What you have to do: Extract each line from the entries below that has the string "design" in it.

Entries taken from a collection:
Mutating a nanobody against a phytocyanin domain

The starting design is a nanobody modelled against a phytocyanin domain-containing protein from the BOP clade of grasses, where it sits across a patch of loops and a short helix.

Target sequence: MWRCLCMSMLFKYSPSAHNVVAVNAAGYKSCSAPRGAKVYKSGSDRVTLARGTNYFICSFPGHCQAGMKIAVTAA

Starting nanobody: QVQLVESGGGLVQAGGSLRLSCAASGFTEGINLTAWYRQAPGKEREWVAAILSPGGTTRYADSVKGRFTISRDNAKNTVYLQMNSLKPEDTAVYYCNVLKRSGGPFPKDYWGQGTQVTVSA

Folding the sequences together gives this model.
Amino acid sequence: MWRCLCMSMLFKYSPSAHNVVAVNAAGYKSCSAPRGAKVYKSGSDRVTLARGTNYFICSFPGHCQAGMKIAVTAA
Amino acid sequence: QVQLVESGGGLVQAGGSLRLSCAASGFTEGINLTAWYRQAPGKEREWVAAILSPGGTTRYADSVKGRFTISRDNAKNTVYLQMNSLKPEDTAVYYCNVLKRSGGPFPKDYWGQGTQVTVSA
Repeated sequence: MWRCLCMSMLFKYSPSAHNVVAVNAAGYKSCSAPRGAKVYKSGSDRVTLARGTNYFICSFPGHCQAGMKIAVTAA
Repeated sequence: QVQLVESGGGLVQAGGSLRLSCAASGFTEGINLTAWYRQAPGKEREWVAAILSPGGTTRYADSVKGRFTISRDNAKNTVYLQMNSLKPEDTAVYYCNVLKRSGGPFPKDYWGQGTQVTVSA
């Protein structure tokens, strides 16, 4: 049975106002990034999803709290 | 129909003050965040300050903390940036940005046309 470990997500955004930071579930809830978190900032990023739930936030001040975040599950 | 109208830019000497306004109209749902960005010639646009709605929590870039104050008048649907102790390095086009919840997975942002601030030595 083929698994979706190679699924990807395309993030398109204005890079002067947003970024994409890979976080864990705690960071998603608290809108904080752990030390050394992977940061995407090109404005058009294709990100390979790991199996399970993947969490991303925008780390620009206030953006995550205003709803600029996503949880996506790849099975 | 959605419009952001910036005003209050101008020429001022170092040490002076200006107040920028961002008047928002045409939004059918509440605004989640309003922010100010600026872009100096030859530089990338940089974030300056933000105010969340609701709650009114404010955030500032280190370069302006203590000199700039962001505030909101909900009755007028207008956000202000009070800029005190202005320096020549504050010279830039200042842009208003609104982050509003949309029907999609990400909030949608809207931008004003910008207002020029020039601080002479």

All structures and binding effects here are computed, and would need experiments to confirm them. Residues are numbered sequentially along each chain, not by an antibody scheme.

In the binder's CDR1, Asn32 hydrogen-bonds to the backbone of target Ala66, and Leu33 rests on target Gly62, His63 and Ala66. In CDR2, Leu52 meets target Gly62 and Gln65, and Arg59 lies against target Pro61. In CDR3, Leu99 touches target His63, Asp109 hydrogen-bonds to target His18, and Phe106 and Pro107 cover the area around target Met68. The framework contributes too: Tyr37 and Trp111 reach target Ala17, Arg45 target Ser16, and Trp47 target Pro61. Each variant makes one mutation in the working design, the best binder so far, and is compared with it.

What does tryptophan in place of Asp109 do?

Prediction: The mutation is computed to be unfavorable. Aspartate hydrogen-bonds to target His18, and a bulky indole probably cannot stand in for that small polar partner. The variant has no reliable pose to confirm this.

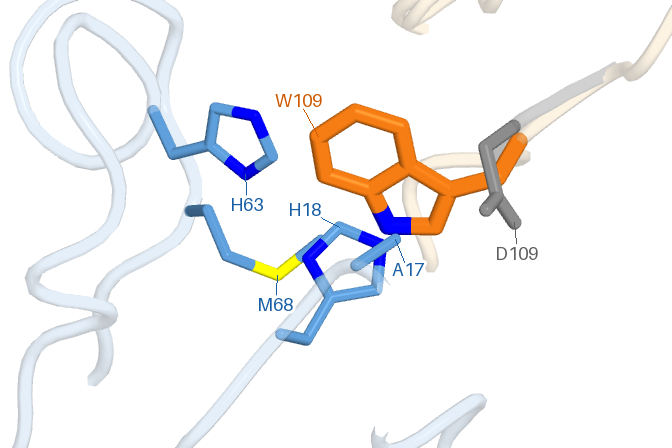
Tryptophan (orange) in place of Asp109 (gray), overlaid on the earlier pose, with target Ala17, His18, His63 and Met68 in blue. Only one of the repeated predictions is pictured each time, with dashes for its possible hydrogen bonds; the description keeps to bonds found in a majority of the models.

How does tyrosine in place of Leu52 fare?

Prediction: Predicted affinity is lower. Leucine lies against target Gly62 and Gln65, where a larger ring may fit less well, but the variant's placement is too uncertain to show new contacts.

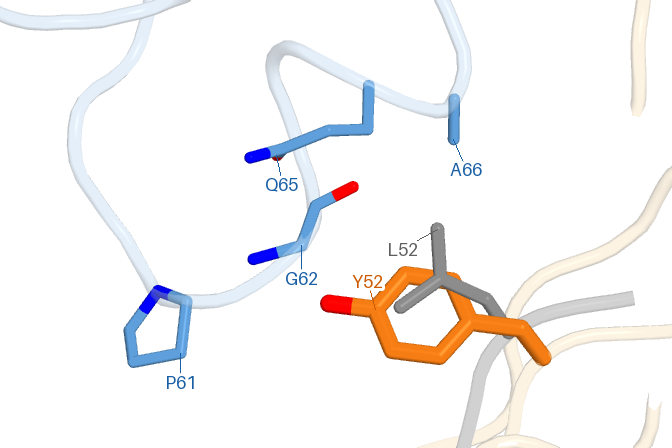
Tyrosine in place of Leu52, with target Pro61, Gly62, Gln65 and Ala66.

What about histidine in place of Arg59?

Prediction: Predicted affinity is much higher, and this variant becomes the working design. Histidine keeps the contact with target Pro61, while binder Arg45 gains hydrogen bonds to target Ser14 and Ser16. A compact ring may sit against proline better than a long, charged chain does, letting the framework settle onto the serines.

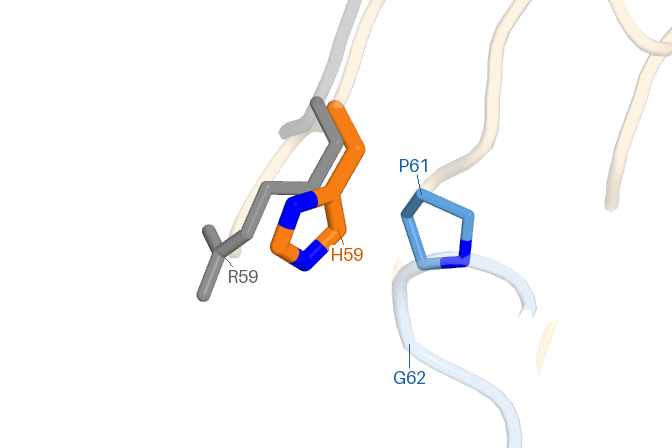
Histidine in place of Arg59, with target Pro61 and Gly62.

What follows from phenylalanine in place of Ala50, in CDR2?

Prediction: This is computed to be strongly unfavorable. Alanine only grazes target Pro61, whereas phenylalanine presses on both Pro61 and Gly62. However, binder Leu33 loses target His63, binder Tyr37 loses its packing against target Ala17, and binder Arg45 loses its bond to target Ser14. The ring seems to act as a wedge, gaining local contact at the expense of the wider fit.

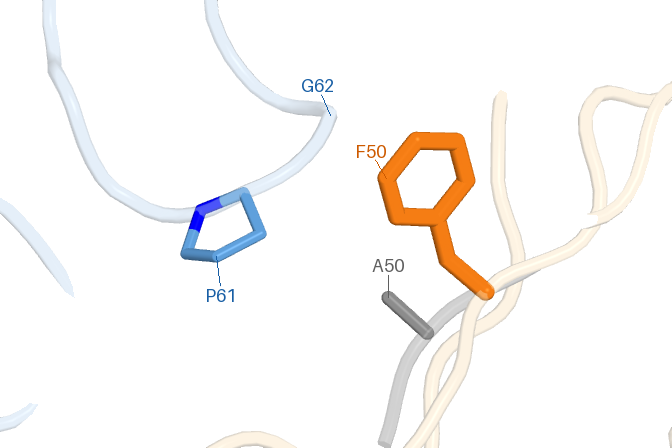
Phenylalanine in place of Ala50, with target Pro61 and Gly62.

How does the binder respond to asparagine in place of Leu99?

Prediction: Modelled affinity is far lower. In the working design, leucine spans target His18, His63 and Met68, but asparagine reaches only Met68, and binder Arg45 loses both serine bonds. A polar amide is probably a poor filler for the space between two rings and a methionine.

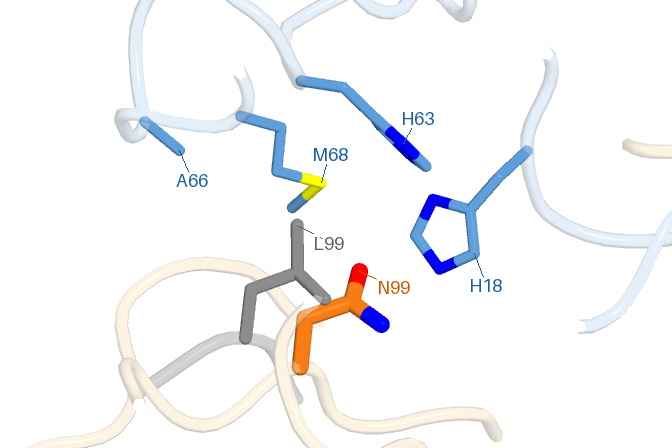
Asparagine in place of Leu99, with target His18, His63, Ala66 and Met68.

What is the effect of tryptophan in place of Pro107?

Solution to the problem:
The starting design is a nanobody modelled against a phytocyanin domain-containing protein from the BOP clade of grasses, where it sits across a patch of loops and a short helix.
In the binder's CDR1, Asn32 hydrogen-bonds to the backbone of target Ala66, and Leu33 rests on target Gly62, His63 and Ala66. In CDR2, Leu52 meets target Gly62 and Gln65, and Arg59 lies against target Pro61. In CDR3, Leu99 touches target His63, Asp109 hydrogen-bonds to target His18, and Phe106 and Pro107 cover the area around target Met68. The framework contributes too: Tyr37 and Trp111 reach target Ala17, Arg45 target Ser16, and Trp47 target Pro61. Each variant makes one mutation in the working design, the best binder so far, and is compared with it.
Prediction: Predicted affinity is much higher, and this variant becomes the working design. Histidine keeps the contact with target Pro61, while binder Arg45 gains hydrogen bonds to target Ser14 and Ser16. A compact ring may sit against proline better than a long, charged chain does, letting the framework settle onto the serines.
Prediction: Modelled affinity is far lower. In the working design, leucine spans target His18, His63 and Met68, but asparagine reaches only Met68, and binder Arg45 loses both serine bonds. A polar amide is probably a poor filler for the space between two rings and a methionine.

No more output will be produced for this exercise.